The best way to protect the vulnerable in these troubled economic times globally is to direct tax cuts most heavily to those who are most vulnerable - not to those who are most able to protect themselves.

But what does the government plan to do?

It plans to give the bulk of tax cuts to the highest income earners. It plans to give least to those who need it most.

And as the government invests and looks to stimulate the economy through the global downturn, it could ensure that it invests in measures that make the most difference to those who need help the most.

Instead of capping state housing, it could invest in more housing.

As we read in the news this morning of thousands of predicted job losses in the construction industry, there has seldom been a more opportune time to build more state houses, to employ those builders and construction workers and to make home ownership more affordable for New Zealand families.

A visionary government would look at how it can improve the wellbeing of New Zealanders, instead of how it can get away with stripping as many services as possible.

I recommend to the new government that it looks at ways to make dental care more affordable and accessible for New Zealanders. I will be bringing some more ideas about how to do that into this parliament, as I promised I would do during the election campaign.

And I will also bring forward some more ideas on reducing crime.

Sixty percent of New Zealanders who are arrested are affected by alcohol at the time of the offending for which they are arrested. Two out of three arrests are alcohol related.

And the evidence shows very strongly that the problem has got much worse since alcohol laws were relaxed and alcohol became much more widely available.

If you want a common element in the crime spree in South Auckland this year, it's hard to go past the easy availability of alcohol.

Alcohol is available on street corners everywhere, at all hours, promoted heavily in all media and sold in ever-increasing quantities to teenagers.

But there wasn't a word about that in the speech from the throne.

Instead, the government blames P. It blames sentencing. Well P is a problem, but ask any expert, ask any police officer - what causes the most social and human damage - and the answer is alcohol. And that is not because alcohol is intrinsically the most dangerous drug, but because it is the most widely available drug.

So I will be bringing proposals to this House to make alcohol less available and I challenge the government to act on them. Because if you are in favour of the unlimited availability of alcohol, you are pro-crime.

And finally I want to say that if there is one area where we have much more to do, it is poverty, both here in New Zealand and globally.

I heard the pledges of the government in the speech from the Throne to end the cycle of disadvantage. That is a worthy ambition and I support it. But I listened hard for how they are going to do it, and the cupboard of ideas is as bare as the food cupboards of some of those homes.
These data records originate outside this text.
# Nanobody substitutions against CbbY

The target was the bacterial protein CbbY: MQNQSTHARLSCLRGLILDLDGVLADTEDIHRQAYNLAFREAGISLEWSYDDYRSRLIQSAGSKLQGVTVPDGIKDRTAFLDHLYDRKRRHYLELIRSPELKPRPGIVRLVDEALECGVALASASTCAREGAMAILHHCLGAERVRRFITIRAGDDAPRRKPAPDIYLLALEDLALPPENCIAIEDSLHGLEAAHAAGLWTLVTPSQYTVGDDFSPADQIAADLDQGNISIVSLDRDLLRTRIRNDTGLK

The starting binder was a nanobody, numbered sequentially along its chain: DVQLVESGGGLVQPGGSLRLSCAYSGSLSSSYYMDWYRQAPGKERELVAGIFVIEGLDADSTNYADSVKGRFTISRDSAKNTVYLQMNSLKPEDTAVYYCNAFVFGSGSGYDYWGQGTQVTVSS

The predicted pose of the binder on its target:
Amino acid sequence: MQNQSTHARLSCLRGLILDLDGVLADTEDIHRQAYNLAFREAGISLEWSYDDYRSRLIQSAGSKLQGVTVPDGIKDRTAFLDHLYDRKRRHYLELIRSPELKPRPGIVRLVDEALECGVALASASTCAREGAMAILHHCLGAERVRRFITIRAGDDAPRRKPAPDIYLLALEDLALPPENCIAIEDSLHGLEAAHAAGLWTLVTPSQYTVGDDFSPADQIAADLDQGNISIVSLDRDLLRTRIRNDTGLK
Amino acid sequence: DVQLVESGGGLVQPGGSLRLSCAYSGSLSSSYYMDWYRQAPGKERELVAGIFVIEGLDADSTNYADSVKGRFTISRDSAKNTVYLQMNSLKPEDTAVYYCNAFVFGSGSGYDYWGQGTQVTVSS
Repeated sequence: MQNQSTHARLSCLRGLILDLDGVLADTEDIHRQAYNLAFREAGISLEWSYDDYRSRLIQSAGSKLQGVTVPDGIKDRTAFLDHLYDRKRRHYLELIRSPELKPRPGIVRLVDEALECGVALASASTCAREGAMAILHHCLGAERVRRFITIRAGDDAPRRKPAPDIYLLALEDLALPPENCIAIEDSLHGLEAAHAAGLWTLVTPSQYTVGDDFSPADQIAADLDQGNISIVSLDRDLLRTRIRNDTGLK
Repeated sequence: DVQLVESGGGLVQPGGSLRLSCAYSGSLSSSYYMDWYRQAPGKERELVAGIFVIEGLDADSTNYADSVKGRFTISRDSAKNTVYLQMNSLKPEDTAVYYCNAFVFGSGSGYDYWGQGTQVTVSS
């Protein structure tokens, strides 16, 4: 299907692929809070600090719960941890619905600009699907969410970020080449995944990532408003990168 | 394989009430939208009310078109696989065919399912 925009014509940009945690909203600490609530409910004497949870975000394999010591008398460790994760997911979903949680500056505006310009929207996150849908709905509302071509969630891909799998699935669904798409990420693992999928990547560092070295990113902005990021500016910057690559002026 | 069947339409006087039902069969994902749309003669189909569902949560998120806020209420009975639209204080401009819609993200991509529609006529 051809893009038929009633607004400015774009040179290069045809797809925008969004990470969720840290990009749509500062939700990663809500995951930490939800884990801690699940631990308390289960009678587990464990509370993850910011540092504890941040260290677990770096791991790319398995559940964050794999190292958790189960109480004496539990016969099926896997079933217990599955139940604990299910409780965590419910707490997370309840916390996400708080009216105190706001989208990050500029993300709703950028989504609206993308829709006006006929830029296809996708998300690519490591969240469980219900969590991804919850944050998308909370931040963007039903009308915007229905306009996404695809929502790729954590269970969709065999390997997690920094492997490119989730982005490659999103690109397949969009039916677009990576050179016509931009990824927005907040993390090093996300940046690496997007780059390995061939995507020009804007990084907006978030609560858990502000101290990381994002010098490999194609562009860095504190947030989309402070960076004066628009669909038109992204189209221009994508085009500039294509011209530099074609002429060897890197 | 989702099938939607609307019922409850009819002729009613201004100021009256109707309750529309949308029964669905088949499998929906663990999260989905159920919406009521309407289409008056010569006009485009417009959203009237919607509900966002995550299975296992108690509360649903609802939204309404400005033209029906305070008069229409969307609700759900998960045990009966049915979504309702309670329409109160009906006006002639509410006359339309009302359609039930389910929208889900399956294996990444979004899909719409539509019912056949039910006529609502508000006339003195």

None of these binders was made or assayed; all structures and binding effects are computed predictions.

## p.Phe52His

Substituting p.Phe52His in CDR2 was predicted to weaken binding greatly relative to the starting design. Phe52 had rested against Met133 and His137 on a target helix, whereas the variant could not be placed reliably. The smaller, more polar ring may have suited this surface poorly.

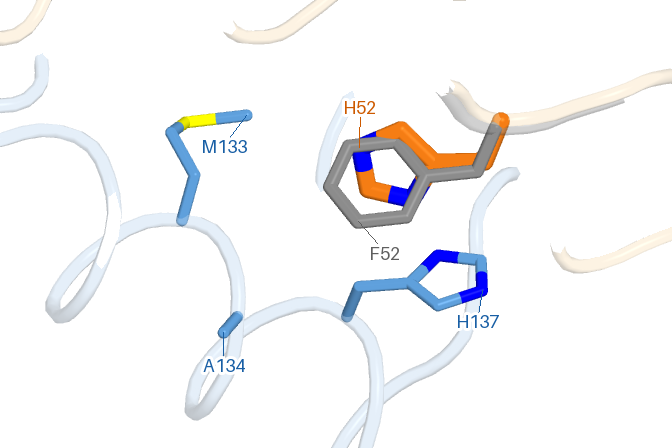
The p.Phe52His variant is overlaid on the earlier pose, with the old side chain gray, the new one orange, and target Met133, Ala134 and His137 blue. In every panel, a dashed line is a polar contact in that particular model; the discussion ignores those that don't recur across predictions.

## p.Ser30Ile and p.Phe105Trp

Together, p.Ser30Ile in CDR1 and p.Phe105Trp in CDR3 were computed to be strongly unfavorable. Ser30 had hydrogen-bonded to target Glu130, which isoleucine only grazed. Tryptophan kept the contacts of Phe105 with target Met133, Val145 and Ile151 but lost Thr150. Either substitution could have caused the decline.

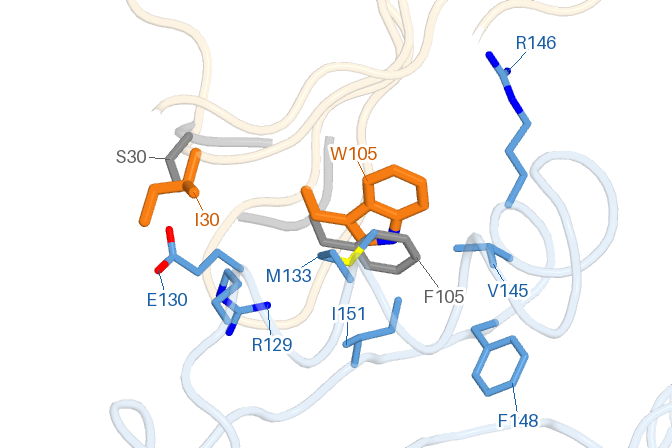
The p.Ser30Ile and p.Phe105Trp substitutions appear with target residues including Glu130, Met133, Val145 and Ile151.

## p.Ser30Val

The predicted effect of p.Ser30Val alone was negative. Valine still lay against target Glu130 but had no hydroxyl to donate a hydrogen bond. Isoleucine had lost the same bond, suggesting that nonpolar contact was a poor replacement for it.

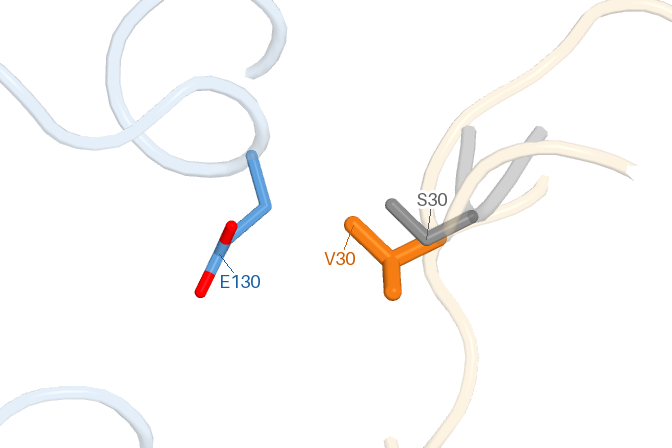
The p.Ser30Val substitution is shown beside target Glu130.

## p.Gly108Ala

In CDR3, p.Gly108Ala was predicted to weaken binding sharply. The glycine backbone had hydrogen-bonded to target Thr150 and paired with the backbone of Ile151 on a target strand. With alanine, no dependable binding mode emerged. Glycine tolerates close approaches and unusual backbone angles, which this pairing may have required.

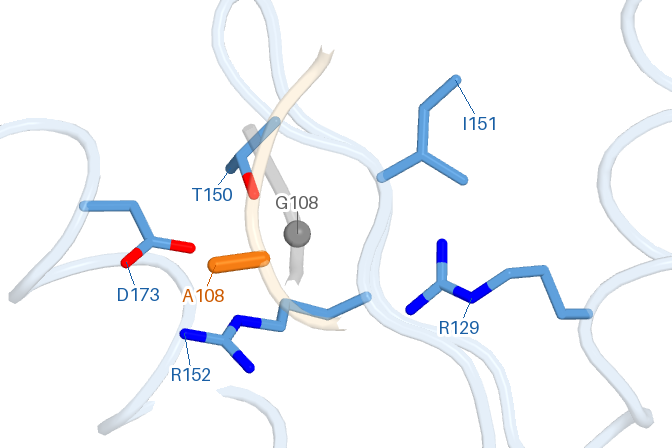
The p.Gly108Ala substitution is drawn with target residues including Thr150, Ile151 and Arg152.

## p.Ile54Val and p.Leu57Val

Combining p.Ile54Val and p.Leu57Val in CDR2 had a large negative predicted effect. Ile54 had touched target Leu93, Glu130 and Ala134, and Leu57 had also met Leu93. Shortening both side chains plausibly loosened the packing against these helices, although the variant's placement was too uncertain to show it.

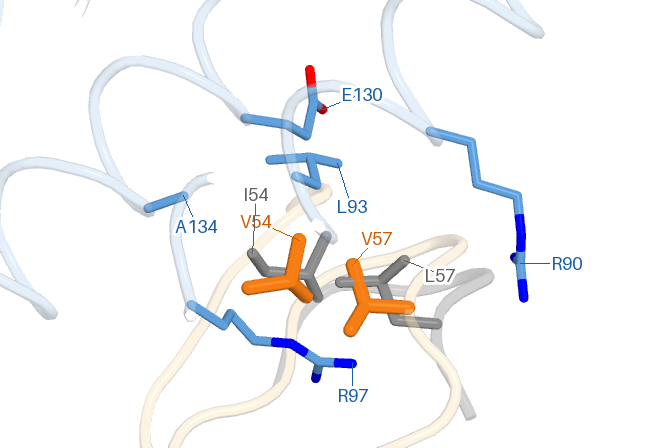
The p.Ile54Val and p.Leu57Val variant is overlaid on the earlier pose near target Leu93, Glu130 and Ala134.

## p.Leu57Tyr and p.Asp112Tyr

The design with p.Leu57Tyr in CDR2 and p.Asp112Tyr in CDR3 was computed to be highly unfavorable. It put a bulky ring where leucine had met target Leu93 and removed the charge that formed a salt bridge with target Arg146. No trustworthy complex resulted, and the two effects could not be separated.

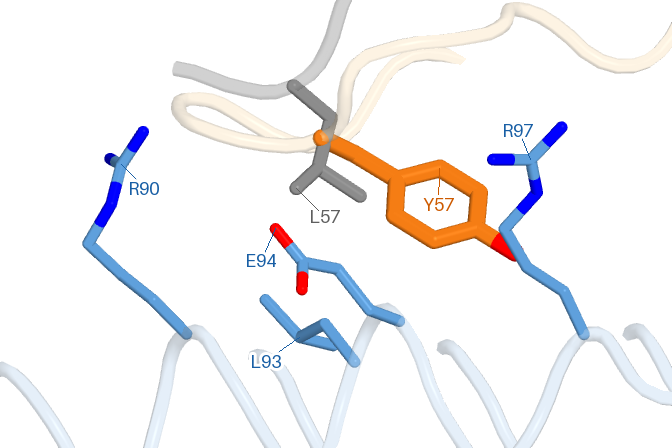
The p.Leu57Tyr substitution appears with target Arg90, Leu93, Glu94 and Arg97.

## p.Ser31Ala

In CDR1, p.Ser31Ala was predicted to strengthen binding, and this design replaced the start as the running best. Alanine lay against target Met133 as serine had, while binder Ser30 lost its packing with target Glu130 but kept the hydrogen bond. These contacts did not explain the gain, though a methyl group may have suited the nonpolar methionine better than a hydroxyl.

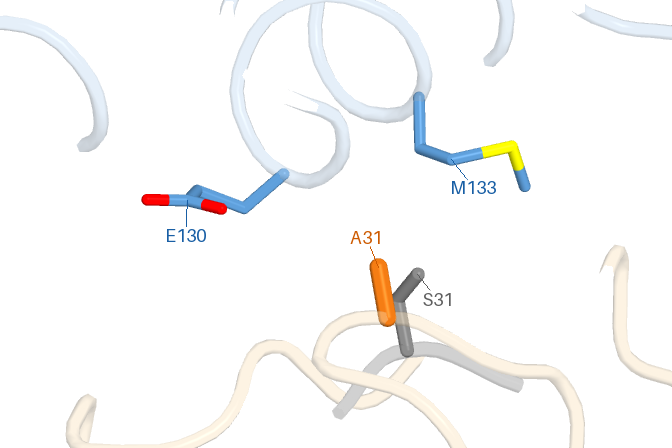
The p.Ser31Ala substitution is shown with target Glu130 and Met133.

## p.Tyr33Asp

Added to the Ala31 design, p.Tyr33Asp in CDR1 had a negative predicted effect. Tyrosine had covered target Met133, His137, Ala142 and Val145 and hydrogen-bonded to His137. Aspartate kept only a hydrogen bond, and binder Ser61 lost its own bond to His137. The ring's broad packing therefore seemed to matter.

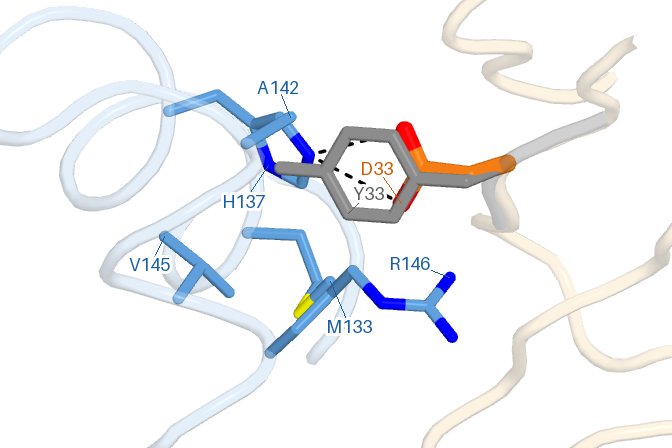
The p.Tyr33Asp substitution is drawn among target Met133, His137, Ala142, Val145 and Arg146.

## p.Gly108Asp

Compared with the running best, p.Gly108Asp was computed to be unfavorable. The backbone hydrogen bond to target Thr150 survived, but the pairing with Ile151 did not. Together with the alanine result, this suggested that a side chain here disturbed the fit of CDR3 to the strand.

I have watched around the world with fascination at the speed with which governments have been able to act to bail out huge companies and banks when they have been in desperate need.

They have shown that with goodwill, action is possible to help in an emergency. That governments can act to help when help is needed. And it leaves a question for all of us in this parliament - if we can do that for big companies and big banks in times of crisis, why can't we do it for people in crisis?
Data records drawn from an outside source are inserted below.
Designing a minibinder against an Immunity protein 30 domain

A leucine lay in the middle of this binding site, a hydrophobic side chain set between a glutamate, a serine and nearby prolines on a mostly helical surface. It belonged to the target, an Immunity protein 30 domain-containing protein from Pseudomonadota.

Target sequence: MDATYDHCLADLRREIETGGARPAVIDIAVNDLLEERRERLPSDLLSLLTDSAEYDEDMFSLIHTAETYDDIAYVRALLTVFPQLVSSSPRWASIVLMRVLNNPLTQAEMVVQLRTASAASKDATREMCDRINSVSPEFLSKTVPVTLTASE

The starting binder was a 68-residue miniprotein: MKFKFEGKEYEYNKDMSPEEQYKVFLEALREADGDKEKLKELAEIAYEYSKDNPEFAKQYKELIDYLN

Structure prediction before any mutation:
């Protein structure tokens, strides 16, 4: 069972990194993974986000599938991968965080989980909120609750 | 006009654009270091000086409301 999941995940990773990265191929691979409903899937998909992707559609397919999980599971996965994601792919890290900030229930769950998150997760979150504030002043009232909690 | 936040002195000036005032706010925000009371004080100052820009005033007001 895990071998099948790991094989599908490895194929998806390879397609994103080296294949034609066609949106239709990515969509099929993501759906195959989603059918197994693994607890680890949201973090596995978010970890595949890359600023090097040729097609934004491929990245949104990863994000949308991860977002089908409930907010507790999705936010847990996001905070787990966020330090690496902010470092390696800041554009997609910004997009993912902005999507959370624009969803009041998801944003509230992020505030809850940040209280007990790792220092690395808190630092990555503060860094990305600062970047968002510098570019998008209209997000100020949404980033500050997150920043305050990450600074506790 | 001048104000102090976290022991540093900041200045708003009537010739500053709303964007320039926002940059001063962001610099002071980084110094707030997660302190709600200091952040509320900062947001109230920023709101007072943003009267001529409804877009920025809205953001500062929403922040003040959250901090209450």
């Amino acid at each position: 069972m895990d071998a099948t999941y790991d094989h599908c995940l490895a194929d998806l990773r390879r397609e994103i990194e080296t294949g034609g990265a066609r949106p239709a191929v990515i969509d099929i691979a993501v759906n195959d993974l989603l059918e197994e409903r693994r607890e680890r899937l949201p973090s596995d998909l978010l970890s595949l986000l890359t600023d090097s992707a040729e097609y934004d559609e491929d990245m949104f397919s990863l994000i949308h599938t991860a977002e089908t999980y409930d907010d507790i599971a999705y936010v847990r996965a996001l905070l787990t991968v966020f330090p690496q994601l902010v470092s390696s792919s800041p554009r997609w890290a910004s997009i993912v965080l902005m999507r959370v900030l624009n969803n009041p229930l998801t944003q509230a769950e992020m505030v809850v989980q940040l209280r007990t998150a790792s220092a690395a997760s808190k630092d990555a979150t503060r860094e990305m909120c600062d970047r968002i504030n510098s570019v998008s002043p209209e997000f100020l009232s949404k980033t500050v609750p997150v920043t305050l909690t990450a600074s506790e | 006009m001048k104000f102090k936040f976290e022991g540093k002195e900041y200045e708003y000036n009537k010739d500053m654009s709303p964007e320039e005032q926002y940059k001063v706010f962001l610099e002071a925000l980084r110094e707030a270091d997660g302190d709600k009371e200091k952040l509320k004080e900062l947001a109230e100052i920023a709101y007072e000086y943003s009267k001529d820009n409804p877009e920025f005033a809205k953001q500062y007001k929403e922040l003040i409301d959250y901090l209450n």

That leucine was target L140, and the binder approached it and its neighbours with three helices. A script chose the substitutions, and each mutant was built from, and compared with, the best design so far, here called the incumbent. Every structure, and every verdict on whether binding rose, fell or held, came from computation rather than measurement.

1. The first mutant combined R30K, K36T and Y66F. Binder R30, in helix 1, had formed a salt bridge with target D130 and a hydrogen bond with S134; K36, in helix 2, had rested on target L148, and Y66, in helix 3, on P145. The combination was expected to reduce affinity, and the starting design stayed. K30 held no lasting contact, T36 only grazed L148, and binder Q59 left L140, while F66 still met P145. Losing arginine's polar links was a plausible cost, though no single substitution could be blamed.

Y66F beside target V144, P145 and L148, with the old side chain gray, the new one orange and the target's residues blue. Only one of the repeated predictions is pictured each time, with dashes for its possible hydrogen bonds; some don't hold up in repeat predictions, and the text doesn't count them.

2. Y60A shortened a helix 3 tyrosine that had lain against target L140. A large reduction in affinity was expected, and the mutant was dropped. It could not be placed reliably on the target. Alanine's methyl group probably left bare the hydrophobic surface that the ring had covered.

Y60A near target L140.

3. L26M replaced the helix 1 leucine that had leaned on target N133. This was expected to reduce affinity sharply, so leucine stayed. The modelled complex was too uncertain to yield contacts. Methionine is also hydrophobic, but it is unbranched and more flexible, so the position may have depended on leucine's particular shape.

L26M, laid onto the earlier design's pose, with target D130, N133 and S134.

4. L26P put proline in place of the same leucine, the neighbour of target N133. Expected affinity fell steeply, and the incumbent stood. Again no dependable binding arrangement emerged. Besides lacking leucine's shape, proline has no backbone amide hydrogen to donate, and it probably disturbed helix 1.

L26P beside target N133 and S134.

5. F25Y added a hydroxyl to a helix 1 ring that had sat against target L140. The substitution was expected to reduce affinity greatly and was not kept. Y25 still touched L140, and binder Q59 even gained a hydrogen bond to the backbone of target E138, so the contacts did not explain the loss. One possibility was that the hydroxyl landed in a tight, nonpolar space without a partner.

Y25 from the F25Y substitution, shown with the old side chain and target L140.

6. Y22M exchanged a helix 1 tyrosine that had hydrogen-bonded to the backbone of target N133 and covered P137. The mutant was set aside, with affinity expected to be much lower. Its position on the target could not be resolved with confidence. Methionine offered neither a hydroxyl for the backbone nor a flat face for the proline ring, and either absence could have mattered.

Why can't we do it for the hundreds of millions of people who don't have enough to eat, who don't have clean water, who can't hope for basic medicine? Why can't we bail them out?
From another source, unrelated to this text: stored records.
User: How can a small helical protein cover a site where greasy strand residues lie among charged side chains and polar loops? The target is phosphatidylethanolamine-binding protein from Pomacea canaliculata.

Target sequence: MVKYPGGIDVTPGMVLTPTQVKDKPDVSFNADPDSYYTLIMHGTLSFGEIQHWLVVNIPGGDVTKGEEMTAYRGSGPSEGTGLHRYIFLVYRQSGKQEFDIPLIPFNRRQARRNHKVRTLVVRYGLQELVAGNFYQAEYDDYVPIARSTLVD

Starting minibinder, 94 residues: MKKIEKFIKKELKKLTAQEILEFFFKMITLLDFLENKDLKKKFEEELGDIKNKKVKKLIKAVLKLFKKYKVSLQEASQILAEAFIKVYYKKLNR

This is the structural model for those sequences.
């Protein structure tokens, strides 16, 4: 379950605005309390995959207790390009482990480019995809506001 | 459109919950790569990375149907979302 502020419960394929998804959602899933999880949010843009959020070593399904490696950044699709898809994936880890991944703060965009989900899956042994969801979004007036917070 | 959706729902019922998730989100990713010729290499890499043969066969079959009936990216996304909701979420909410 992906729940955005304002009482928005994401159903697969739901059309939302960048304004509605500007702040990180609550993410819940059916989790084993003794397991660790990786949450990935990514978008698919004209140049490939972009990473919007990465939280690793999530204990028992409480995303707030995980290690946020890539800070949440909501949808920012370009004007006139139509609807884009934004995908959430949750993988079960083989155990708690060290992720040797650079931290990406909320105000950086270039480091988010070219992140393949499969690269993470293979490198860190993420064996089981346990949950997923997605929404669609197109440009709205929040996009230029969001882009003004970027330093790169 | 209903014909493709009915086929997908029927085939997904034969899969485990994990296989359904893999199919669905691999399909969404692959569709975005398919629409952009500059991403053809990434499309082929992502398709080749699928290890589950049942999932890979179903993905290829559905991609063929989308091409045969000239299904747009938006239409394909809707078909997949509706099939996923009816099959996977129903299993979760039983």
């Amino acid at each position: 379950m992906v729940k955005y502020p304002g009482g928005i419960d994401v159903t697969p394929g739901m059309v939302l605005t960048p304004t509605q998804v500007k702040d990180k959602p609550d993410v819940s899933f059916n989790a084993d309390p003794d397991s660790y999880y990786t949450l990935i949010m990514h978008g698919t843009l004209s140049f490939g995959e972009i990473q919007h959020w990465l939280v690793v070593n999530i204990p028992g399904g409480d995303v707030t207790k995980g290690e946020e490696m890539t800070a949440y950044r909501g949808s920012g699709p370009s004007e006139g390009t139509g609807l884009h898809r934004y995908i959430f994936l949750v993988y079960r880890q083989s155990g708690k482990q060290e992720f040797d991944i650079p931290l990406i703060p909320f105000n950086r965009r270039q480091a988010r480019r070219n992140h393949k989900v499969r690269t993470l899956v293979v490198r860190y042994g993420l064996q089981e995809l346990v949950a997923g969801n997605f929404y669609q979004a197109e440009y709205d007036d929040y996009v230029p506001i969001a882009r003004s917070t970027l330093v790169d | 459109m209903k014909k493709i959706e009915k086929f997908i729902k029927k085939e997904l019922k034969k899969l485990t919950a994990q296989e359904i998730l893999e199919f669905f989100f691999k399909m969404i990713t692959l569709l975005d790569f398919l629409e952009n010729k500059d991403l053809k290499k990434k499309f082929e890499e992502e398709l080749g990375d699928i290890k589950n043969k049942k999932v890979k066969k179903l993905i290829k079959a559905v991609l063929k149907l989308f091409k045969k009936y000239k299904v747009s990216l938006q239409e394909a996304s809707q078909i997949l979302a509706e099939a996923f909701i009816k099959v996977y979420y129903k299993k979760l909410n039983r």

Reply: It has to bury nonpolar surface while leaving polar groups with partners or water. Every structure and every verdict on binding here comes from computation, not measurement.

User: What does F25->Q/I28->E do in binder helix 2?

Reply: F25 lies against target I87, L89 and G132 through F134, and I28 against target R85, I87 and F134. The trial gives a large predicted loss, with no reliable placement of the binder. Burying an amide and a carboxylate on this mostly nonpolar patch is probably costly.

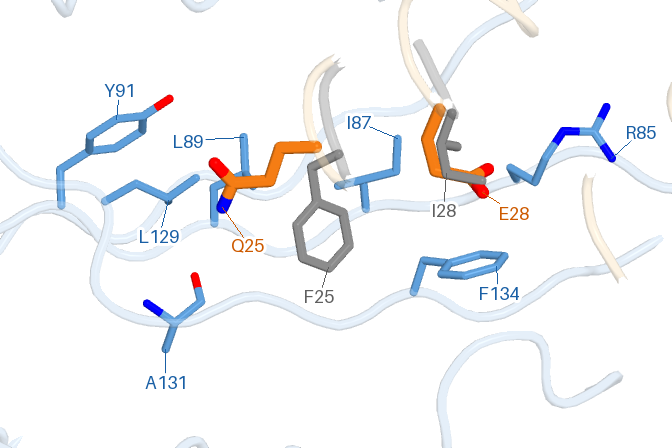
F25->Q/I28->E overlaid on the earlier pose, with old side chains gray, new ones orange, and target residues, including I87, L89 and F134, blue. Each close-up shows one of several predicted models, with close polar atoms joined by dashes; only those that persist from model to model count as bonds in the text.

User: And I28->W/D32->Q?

New Zealand should be a voice for them internationally, and a voice for the compelling new ideas that are emerging internationally to solve these global problems.

At a time when global crisis threatens to deepen global poverty and darken even further the skies over the lives of the world's least privileged, we should be saying that if the world can offer crisis help to the strong, then we must also offer emergency bailout for the weakest and poorest.

I call on our government to work constructively across party lines to see how New Zealand can use our almost unique position in the world as an efficient food producer to make a difference.

And I pledge my support for any efforts they make to do so.